Requirement: Identify all lines of the data containing the string "GNAT" and copy them.

Material provided:
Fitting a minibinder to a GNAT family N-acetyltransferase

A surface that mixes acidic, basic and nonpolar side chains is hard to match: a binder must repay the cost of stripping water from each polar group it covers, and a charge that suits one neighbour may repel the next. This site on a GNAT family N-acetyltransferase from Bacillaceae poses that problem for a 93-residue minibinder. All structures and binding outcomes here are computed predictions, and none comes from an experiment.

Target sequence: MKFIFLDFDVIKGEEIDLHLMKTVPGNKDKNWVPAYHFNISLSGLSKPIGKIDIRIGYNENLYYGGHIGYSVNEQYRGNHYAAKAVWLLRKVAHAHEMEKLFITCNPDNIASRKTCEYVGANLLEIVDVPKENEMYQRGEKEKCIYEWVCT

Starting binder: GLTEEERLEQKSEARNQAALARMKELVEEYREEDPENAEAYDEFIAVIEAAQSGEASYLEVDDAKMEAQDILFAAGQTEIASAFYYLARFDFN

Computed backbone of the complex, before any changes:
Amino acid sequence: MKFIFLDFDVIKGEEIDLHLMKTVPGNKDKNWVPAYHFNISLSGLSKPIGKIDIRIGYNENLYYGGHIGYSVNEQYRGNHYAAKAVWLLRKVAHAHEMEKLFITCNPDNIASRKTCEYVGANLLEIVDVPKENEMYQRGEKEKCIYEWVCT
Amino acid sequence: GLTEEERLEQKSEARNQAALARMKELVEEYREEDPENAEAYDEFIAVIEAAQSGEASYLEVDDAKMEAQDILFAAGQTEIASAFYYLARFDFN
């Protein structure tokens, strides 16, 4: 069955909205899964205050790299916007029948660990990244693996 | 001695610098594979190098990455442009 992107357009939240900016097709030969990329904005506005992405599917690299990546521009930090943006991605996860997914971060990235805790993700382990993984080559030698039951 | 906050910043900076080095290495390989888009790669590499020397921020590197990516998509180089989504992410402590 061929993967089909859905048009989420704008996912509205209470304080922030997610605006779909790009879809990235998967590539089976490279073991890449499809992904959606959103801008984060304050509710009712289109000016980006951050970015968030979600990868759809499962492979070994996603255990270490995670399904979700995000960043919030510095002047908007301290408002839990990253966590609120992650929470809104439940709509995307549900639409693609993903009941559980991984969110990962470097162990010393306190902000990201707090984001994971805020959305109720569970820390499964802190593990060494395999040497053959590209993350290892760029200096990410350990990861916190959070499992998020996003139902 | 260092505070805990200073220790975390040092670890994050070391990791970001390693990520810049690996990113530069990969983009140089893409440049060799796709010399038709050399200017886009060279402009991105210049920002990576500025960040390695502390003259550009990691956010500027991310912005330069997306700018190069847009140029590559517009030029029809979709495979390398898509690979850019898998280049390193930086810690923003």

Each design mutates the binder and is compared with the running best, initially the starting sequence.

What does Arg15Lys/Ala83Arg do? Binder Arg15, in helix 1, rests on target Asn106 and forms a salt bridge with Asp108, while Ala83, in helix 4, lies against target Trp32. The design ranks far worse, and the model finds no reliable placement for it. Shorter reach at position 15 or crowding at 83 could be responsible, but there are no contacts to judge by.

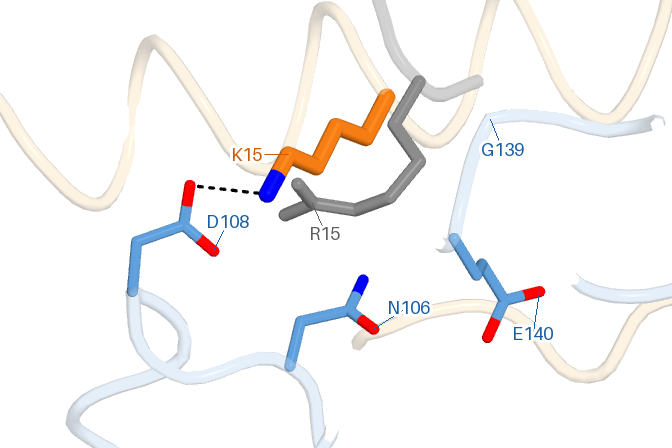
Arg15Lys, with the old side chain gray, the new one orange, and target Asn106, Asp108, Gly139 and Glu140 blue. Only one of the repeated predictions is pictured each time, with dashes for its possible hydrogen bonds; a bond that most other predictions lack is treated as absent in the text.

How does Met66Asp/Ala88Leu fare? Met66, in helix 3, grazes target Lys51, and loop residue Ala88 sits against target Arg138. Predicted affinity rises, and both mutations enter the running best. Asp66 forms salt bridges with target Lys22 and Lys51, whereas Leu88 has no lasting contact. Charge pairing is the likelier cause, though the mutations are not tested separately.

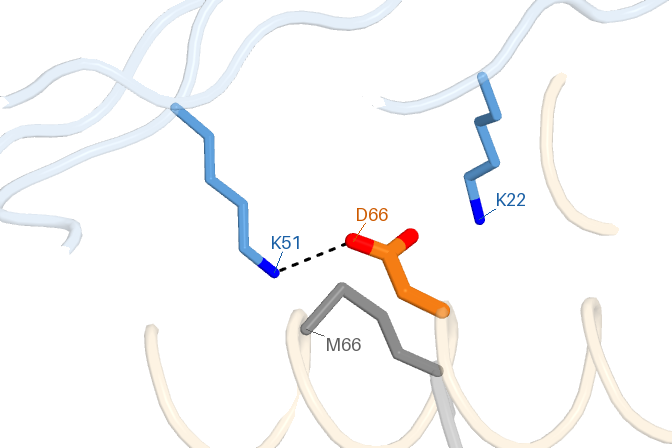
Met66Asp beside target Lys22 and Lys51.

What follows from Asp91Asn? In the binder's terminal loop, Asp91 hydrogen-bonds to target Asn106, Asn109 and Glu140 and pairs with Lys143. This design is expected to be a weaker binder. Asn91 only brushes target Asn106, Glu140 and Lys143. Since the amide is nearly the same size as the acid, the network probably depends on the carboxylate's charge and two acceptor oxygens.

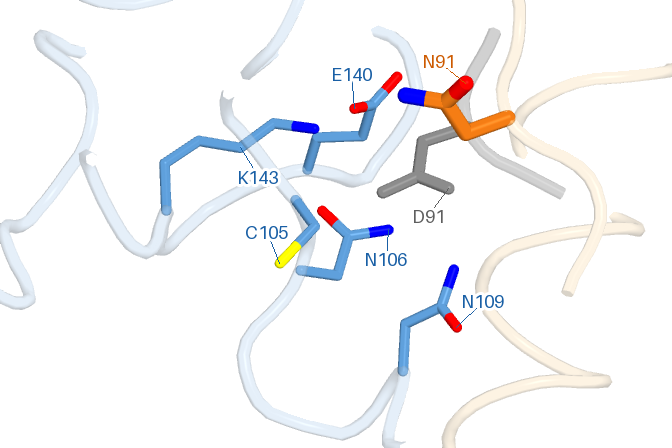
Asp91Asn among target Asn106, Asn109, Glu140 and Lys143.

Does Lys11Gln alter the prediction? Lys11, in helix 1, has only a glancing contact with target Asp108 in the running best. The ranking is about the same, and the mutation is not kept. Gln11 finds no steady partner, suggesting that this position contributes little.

Result for this task:
Fitting a minibinder to a GNAT family N-acetyltransferase
A surface that mixes acidic, basic and nonpolar side chains is hard to match: a binder must repay the cost of stripping water from each polar group it covers, and a charge that suits one neighbour may repel the next. This site on a GNAT family N-acetyltransferase from Bacillaceae poses that problem for a 93-residue minibinder. All structures and binding outcomes here are computed predictions, and none comes from an experiment.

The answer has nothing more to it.